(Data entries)
----------
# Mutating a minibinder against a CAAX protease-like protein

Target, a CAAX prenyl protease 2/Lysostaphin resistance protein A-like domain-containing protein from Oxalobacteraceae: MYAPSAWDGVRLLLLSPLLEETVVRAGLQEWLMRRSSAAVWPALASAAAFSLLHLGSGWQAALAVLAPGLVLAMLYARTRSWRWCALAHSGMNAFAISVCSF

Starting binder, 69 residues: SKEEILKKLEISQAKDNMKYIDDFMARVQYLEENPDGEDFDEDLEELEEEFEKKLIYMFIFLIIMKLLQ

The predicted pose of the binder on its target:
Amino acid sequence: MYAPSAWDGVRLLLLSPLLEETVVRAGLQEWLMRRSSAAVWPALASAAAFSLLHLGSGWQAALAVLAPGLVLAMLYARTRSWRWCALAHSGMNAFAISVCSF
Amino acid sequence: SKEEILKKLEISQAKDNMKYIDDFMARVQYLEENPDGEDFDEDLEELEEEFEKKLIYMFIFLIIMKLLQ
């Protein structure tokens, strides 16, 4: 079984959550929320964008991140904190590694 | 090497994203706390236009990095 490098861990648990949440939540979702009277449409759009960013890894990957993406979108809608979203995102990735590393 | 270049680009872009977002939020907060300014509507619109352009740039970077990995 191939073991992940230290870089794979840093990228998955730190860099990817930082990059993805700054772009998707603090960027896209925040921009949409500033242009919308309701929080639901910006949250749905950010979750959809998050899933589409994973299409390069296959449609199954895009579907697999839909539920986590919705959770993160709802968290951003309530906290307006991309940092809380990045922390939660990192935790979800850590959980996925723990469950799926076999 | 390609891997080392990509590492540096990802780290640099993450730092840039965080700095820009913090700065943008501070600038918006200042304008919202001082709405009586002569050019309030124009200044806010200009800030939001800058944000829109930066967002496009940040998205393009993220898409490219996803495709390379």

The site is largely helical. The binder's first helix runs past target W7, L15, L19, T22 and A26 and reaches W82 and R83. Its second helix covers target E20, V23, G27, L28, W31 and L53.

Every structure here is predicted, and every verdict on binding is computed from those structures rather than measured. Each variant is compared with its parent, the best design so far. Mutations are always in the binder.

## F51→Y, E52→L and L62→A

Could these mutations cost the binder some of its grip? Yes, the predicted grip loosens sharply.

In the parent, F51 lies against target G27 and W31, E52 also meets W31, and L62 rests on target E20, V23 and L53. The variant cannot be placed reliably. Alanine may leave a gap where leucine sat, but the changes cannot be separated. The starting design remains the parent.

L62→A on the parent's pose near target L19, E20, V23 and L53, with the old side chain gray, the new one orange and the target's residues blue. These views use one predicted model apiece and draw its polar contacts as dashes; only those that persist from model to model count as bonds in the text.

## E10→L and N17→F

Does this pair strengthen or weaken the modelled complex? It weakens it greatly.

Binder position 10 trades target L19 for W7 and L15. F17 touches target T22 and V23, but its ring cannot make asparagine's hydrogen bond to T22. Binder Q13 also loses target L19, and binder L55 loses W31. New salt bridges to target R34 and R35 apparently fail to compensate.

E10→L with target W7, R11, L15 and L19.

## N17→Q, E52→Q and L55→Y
----------
Task goal: In the data above, which lines lie between the line with "Could these mutations" and the line with "In the parent, F51", inclusive? Print those lines exactly and nothing else.

Completed task:
Could these mutations cost the binder some of its grip? Yes, the predicted grip loosens sharply.

In the parent, F51 lies against target G27 and W31, E52 also meets W31, and L62 rests on target E20, V23 and L53. The variant cannot be placed reliably. Alanine may leave a gap where leucine sat, but the changes cannot be separated. The starting design remains the parent.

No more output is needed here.